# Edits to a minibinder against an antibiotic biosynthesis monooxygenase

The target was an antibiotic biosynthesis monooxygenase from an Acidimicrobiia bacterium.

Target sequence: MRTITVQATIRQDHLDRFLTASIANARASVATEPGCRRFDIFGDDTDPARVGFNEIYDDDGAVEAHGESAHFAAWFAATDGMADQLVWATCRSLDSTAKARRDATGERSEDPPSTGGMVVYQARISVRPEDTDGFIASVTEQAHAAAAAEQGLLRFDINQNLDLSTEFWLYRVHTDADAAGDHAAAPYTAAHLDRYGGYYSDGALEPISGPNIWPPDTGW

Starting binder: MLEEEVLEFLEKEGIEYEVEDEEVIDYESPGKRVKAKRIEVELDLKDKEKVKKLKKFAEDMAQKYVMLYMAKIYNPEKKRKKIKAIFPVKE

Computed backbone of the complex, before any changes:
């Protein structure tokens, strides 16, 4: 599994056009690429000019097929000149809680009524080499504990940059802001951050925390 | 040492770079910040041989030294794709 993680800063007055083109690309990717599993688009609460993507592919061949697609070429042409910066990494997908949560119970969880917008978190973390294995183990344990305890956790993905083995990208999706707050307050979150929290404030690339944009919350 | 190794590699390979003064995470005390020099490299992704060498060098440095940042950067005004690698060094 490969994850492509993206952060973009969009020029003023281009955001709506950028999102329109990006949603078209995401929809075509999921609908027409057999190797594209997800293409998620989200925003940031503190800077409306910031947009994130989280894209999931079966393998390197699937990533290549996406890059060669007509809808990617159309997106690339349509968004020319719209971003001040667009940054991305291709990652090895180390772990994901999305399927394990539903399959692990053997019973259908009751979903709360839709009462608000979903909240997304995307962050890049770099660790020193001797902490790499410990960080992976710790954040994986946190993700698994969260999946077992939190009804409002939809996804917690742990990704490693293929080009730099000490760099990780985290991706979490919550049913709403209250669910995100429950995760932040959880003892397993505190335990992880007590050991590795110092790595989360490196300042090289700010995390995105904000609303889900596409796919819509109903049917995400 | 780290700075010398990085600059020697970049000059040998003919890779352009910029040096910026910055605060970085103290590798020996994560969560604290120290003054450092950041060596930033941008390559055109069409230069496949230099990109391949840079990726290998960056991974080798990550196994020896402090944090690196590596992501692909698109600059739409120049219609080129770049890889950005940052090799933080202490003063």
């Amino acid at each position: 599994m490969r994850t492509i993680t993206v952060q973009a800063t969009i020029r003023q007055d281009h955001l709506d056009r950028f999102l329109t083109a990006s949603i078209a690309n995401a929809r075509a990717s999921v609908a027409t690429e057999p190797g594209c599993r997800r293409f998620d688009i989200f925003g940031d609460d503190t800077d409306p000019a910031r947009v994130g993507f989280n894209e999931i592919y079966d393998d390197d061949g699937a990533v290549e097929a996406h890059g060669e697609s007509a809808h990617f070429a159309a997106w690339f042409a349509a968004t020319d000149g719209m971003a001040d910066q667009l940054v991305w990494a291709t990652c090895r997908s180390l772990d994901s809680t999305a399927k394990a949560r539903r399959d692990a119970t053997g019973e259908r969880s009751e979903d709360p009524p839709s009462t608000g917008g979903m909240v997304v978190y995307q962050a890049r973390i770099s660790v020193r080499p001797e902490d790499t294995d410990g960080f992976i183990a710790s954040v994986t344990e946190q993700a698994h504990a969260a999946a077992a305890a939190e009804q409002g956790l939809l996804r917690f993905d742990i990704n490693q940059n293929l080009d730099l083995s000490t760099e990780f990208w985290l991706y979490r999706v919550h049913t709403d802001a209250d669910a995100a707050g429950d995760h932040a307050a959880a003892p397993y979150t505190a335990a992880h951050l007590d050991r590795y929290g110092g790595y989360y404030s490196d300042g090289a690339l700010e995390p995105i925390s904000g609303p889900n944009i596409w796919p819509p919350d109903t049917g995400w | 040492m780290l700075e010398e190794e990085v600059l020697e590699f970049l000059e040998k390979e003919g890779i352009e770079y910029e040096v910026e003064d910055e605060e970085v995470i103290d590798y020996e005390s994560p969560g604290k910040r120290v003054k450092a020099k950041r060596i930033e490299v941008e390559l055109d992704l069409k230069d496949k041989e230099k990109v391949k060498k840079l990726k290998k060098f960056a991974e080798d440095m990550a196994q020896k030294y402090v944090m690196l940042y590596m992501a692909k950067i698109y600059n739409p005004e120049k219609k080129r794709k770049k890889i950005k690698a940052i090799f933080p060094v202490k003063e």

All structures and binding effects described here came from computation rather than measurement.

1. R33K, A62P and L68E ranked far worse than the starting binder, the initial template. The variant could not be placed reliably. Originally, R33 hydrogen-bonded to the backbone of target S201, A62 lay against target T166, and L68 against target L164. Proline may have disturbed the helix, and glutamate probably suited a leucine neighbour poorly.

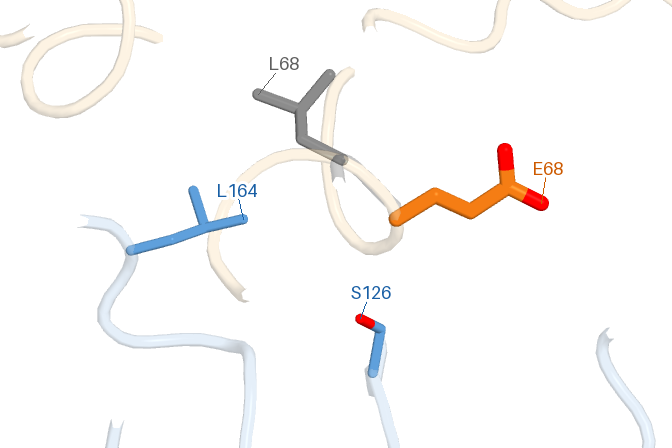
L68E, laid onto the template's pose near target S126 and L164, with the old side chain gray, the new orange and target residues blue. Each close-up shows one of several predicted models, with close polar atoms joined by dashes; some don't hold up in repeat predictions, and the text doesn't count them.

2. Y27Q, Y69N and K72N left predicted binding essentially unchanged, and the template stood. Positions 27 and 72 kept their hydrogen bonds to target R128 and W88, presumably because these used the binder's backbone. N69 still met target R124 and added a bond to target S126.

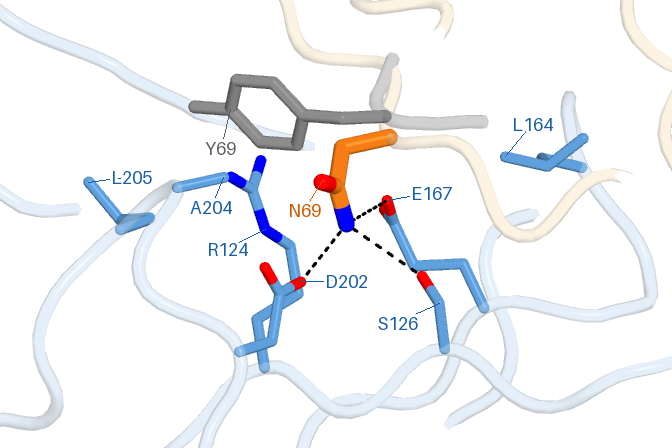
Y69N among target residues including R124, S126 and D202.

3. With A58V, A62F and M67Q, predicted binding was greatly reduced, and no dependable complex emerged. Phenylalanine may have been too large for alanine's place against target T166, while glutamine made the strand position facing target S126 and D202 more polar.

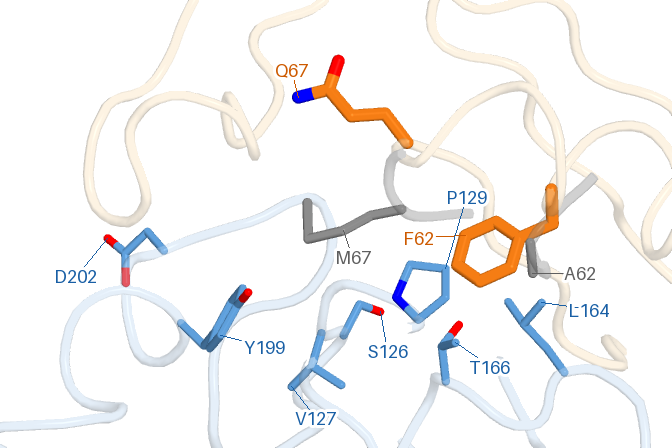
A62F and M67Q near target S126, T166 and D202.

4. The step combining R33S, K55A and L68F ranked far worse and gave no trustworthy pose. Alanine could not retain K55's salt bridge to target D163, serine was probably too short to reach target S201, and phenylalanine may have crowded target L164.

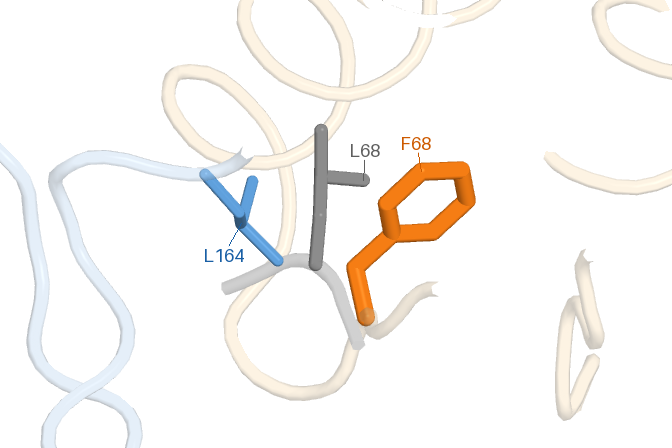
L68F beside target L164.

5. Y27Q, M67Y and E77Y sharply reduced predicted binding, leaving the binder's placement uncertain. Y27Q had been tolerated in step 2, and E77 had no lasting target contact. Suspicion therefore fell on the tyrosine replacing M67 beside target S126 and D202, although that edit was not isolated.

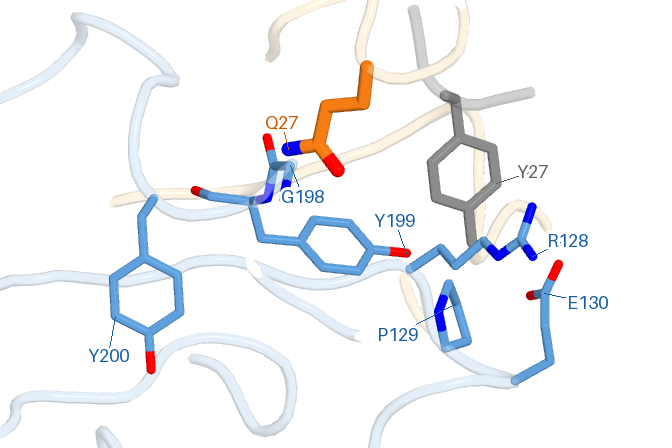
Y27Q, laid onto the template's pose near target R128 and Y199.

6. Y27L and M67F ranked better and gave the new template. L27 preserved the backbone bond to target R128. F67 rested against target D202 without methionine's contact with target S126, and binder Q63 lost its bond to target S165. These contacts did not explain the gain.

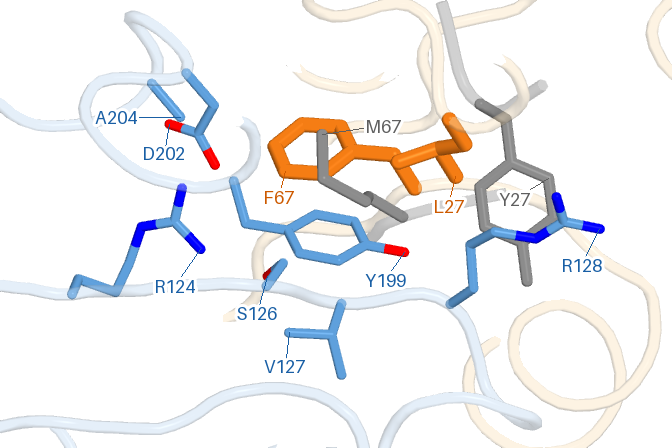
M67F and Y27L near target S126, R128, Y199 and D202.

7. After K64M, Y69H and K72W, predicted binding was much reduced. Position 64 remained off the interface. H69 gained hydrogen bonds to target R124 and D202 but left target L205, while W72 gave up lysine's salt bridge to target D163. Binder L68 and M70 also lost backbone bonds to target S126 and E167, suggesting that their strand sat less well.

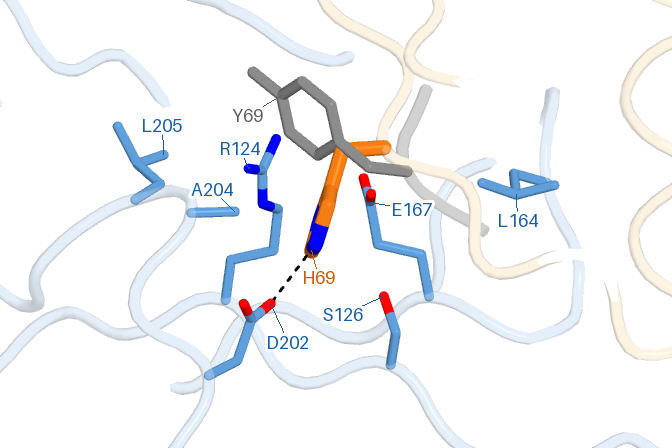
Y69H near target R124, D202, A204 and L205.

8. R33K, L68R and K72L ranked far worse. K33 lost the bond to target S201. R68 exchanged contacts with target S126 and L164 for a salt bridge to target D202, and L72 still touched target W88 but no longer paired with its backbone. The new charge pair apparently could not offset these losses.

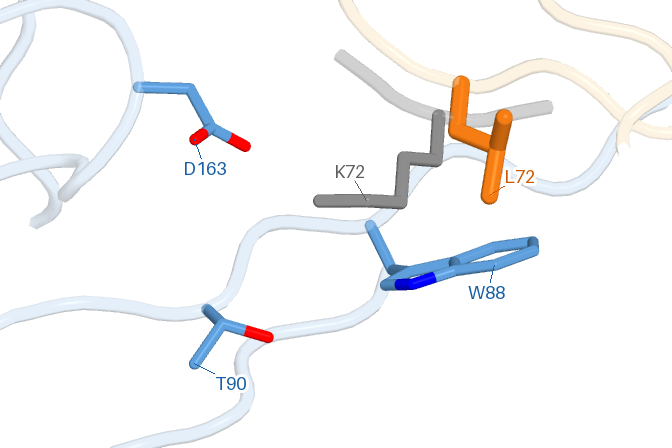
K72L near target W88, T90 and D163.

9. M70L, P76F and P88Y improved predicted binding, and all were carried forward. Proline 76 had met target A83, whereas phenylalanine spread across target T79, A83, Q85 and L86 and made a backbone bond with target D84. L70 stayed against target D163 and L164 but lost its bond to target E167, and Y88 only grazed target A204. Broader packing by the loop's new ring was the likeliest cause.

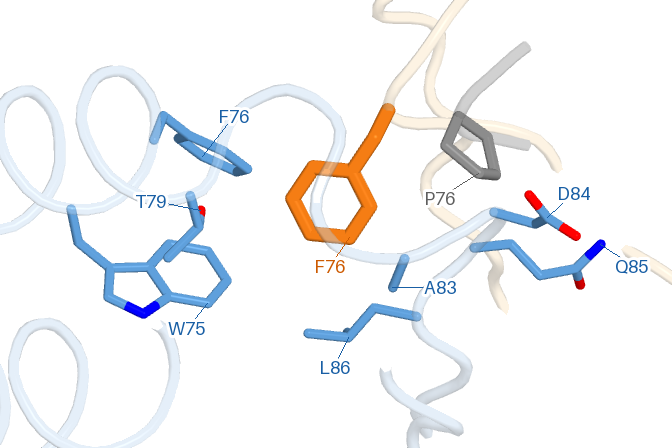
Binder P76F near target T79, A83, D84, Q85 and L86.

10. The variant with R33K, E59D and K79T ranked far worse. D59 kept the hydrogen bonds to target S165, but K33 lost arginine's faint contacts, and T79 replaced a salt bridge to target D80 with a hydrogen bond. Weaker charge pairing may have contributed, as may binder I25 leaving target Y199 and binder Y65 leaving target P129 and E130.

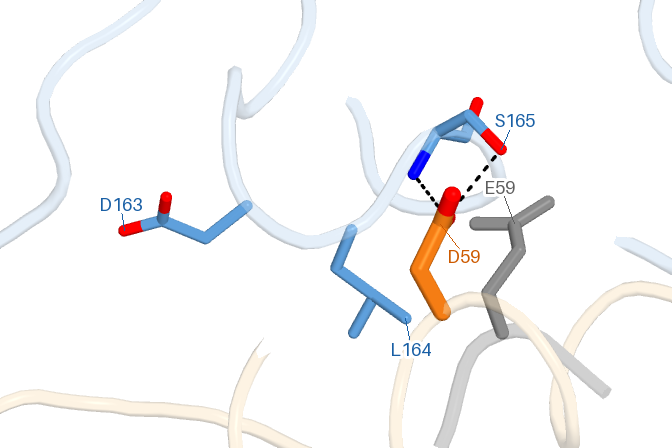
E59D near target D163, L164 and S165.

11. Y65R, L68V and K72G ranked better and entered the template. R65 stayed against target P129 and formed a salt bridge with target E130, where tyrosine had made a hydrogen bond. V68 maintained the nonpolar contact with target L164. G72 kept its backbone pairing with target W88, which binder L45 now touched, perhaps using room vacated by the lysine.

————

- _WHAT YOU NEED TO DO_
Having found the line with "A62F and M67Q near" and the line with "L68F beside target L164." in the material above, write out exactly those two and every line between, leaving the pictures out.

- _REPLY_
A62F and M67Q near target S126, T166 and D202.

4. The step combining R33S, K55A and L68F ranked far worse and gave no trustworthy pose. Alanine could not retain K55's salt bridge to target D163, serine was probably too short to reach target S201, and phenylalanine may have crowded target L164.

L68F beside target L164.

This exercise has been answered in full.